- Born: 2 August 1900 Medveđa, Kingdom of Serbia
- Died: 23 June 2004 (aged 103) Medveđa, Serbia and Montenegro
- Allegiance: Kingdom of Serbia Kingdom of Yugoslavia SFR Yugoslavia
- Branch: Royal Serbian Army (1914–18) Royal Yugoslav Army (1919–20) Yugoslav Partisans (1941–45)
- Rank: Major
- Conflicts: World War I World War II
- Awards: Legion of Honor gold Obilić medal silver Obilić medal Medal of Kosančić Ivan Order of Vojvoda Stepe Medal of King Peter I Partisan Memorial in 1941

= Aleksa Radovanović =

Aleksa Radovanović (Алекса Радовановић; 2 August 1900 – 23 June 2004) was a Serbian soldier and the longest surviving veteran who fought in the Macedonian front theatre in World War I.

== Biography ==
Radovanović was born on 2 August 1900, in the village of Marići near the town of Medveđa in southern Kingdom of Serbia. At the age of fourteen he volunteered for service in World War I and joined a komit unit led by Kosta Vojinović. In early October 1915, he was wounded while fighting Bulgarian troops, before taking part in the Serbian army's retreat through Albania in the winter of 1915, and the Salonika front offensive in September 1918.
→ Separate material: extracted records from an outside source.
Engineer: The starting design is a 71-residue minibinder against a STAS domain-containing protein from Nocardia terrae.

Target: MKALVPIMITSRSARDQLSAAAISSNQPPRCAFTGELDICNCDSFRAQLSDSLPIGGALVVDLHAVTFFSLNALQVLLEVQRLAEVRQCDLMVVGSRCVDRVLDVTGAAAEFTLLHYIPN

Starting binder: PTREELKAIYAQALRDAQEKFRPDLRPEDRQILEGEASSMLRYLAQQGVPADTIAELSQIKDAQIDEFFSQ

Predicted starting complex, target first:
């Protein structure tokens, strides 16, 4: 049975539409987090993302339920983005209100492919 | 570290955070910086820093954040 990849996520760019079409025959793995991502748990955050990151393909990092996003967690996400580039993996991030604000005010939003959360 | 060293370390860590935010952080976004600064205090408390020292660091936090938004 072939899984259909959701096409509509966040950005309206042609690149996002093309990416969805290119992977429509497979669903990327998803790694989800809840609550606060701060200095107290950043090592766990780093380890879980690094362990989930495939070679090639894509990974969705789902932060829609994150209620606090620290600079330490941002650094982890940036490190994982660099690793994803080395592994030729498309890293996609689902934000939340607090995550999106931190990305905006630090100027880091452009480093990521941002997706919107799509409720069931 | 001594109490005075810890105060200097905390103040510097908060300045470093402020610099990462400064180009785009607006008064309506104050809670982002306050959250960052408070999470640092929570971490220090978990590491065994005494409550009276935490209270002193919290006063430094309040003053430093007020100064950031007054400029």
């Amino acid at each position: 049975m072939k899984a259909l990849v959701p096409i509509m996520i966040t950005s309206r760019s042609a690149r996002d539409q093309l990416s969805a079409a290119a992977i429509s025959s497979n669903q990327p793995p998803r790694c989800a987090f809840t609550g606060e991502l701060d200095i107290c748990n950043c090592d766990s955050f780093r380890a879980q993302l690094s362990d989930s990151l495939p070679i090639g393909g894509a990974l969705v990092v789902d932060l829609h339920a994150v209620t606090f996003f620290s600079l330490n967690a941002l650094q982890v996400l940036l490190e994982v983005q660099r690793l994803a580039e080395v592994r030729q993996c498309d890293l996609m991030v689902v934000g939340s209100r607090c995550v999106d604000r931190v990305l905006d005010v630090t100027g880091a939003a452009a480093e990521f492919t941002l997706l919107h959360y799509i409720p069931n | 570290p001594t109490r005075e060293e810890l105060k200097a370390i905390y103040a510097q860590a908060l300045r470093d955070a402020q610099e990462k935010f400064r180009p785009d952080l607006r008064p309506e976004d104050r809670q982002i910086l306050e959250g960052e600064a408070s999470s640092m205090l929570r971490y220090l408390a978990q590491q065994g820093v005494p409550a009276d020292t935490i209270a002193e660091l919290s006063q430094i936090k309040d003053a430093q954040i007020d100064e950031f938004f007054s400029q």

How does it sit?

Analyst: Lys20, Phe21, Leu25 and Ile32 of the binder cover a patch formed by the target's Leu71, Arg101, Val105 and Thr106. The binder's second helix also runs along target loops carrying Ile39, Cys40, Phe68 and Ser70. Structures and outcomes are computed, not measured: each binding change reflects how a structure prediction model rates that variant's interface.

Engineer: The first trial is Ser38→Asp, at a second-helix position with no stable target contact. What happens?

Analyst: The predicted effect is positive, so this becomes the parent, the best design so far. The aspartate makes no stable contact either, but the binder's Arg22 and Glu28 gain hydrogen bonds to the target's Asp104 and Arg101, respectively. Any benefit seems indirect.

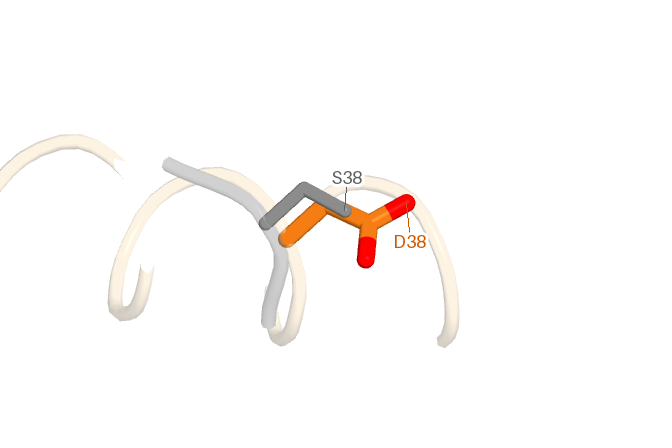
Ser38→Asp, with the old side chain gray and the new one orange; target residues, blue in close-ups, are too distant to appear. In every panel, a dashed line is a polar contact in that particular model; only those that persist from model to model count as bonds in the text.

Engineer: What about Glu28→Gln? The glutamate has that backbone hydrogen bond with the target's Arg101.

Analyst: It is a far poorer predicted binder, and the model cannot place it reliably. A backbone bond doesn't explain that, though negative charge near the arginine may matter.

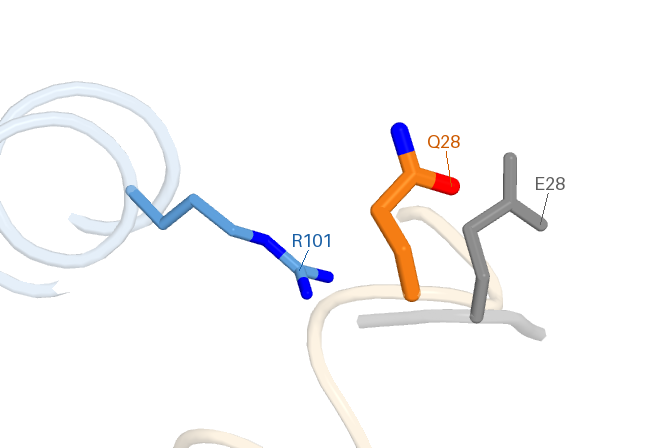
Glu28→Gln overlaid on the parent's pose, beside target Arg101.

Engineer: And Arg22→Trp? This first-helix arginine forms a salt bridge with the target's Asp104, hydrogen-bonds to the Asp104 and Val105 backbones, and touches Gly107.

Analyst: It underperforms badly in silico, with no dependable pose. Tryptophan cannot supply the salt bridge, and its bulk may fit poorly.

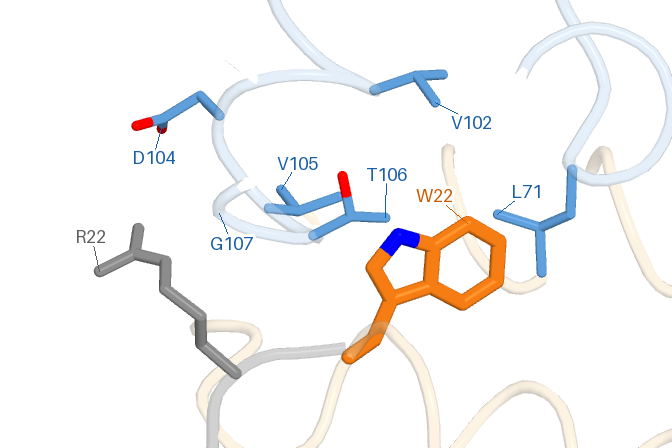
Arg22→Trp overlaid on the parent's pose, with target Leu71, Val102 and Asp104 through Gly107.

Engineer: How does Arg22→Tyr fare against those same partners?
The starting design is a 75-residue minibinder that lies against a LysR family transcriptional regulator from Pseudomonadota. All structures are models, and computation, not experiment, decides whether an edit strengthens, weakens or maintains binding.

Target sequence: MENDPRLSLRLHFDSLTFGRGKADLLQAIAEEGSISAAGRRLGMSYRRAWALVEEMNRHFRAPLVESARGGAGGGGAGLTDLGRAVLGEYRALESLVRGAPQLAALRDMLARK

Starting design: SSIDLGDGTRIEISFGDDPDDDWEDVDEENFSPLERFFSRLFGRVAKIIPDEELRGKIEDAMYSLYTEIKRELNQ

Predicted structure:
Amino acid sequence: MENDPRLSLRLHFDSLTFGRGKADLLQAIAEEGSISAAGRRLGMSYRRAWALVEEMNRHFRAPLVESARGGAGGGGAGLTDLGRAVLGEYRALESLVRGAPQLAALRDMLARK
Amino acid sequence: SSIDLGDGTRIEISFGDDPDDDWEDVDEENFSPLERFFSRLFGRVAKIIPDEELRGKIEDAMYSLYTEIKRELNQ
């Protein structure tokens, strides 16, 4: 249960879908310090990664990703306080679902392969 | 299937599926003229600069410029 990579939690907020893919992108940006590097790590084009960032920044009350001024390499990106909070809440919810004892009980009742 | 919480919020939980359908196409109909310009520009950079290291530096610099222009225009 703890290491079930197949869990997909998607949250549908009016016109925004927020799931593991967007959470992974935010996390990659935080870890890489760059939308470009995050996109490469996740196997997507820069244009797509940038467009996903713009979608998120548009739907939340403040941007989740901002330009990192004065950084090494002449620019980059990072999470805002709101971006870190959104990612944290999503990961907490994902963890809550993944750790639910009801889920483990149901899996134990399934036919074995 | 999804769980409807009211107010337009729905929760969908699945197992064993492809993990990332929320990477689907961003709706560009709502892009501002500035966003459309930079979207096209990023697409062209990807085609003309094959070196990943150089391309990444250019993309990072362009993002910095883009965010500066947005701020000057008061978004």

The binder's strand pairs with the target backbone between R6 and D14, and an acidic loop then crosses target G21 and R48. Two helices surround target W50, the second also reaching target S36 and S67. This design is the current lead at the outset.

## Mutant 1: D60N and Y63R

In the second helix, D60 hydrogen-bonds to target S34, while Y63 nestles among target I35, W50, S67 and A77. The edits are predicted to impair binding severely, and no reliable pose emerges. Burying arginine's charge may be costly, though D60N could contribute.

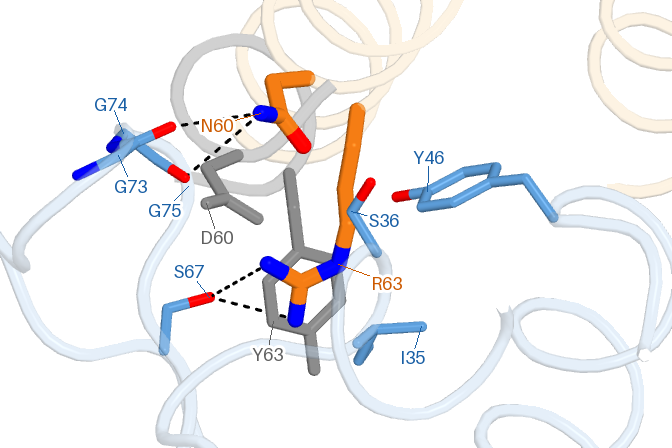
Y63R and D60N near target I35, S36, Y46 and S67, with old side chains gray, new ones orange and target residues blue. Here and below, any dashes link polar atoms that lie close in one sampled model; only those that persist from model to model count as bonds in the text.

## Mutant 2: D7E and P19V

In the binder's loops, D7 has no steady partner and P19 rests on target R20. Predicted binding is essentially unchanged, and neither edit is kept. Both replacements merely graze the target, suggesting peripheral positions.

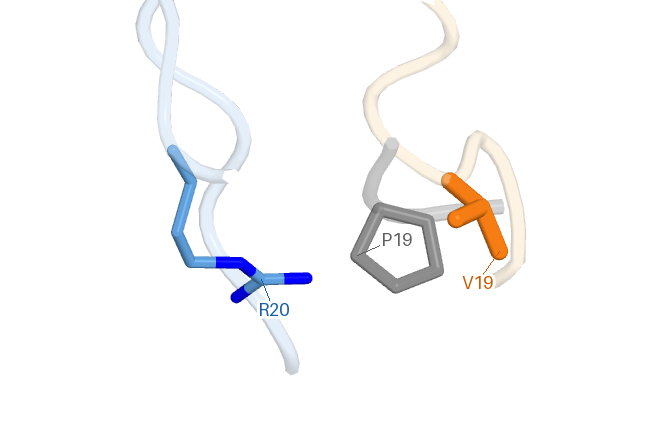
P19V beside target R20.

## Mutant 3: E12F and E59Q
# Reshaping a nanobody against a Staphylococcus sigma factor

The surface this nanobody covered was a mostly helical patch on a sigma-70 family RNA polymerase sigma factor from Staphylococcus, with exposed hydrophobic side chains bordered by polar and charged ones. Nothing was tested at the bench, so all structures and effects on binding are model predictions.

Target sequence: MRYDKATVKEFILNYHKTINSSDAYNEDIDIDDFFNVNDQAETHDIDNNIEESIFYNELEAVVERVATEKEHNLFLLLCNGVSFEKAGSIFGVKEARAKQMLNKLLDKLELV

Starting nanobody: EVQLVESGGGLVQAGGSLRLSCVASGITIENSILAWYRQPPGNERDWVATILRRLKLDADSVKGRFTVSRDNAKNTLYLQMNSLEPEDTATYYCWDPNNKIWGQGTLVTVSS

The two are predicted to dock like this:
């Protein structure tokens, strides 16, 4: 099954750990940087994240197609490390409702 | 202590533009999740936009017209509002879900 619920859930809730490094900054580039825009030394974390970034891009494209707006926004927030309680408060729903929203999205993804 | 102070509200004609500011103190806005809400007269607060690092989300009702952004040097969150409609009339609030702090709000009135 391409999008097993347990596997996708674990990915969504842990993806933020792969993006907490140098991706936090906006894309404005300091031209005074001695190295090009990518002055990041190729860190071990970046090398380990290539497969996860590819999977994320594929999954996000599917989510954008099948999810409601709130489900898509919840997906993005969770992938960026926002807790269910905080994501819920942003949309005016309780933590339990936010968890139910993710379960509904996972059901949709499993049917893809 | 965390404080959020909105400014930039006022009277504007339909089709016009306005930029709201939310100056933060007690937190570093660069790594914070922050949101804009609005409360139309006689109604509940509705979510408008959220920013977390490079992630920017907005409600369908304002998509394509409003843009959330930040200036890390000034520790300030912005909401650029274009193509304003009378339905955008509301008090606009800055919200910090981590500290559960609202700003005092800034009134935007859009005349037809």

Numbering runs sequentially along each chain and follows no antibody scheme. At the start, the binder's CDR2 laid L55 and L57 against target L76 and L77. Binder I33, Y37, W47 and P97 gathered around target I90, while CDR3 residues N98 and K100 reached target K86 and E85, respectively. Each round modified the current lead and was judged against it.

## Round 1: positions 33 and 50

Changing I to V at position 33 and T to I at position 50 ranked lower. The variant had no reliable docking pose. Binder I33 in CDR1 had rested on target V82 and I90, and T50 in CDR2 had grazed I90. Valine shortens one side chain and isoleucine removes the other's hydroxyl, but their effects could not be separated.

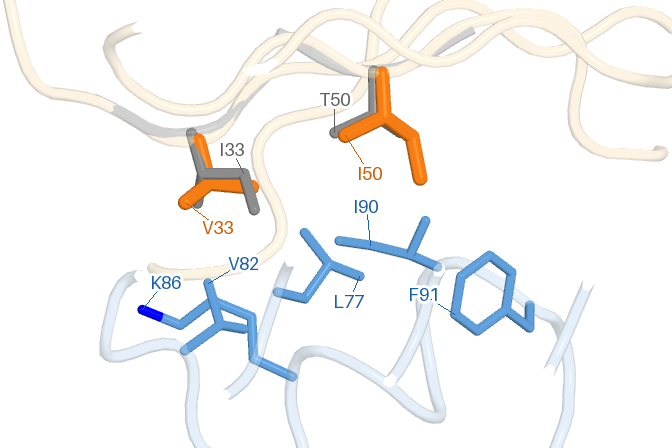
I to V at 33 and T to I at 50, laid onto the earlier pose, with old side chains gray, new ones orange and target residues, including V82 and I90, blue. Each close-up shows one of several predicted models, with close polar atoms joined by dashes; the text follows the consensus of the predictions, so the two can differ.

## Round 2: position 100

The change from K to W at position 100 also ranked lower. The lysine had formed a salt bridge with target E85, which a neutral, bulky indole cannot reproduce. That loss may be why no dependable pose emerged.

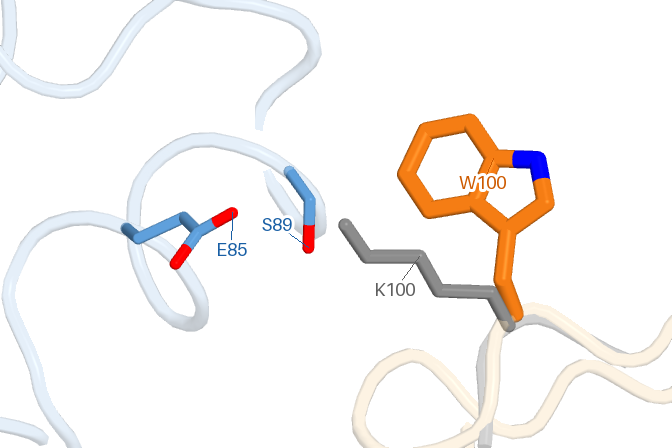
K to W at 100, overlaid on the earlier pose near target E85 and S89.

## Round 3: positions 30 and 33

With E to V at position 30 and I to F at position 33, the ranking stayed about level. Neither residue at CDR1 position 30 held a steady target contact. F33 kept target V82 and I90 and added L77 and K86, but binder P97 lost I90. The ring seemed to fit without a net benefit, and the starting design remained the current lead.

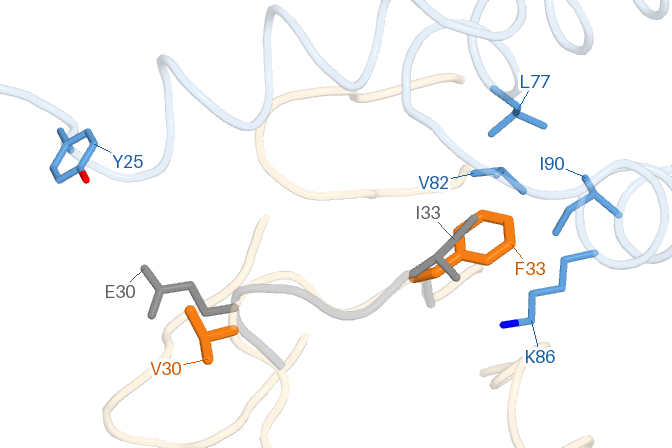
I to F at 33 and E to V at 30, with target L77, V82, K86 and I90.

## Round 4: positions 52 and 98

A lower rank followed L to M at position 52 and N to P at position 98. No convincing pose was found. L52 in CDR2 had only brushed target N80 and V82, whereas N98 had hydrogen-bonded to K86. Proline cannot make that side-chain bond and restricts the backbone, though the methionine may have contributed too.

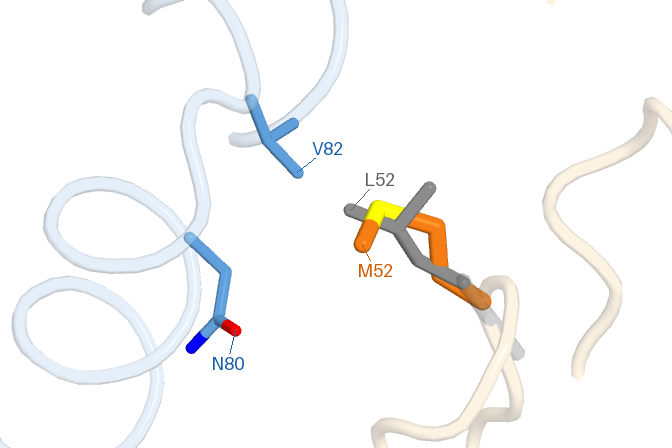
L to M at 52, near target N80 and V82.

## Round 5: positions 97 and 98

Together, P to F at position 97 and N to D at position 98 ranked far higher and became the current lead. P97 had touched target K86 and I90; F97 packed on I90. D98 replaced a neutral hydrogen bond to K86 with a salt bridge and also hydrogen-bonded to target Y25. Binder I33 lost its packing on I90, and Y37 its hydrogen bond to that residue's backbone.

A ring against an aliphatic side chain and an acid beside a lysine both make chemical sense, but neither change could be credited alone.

After the war, in January 1919, he was called up for compulsory military service in the Royal Yugoslav Army and served 18 months in a King's Guard unit in Belgrade during the reign of King Peter I. As a World War I volunteer, he was later awarded a five hectare plot of land near Uroševac in southern Kosovo by King Alexander I. In 1932, he became a member of the Yugoslav gendarmerie and was stationed in a series of cities around Kingdom of Yugoslavia, including Priština, Split, Mostar, Peć and Prizren.

During the outbreak of World War II and the 1941 invasion of Yugoslavia he was in Prizren, where he joined the Yugoslav Partisans. He was wounded and captured by Bulgarian troops, and by the end of the war he rose to the rank of major. Apart from Aleksa, his two brothers were also volunteers in both world wars - his older brother Radivoj was executed by a German firing squad in Prokuplje and his younger brother Radovan was shot by Germans in Uroševac. Radivoj's son Milisav also joined the Partisans in 1941.

Radovanović was awarded a number of decorations for his service:
- French Legion of Honour
- Serbian Medal of Miloš Obilić, Silver
- Serbian Medal of Miloš Obilić, Golden
- Serbian Medal of Ivan Kosančić
- Yugoslav Commemorative Partisans' Medal of 1941

Radovanović died on 23 June 2004 and was buried in his home village. He was survived by six daughters, 12 grandchildren, 24 great-grandchildren and four great-great-grandchildren.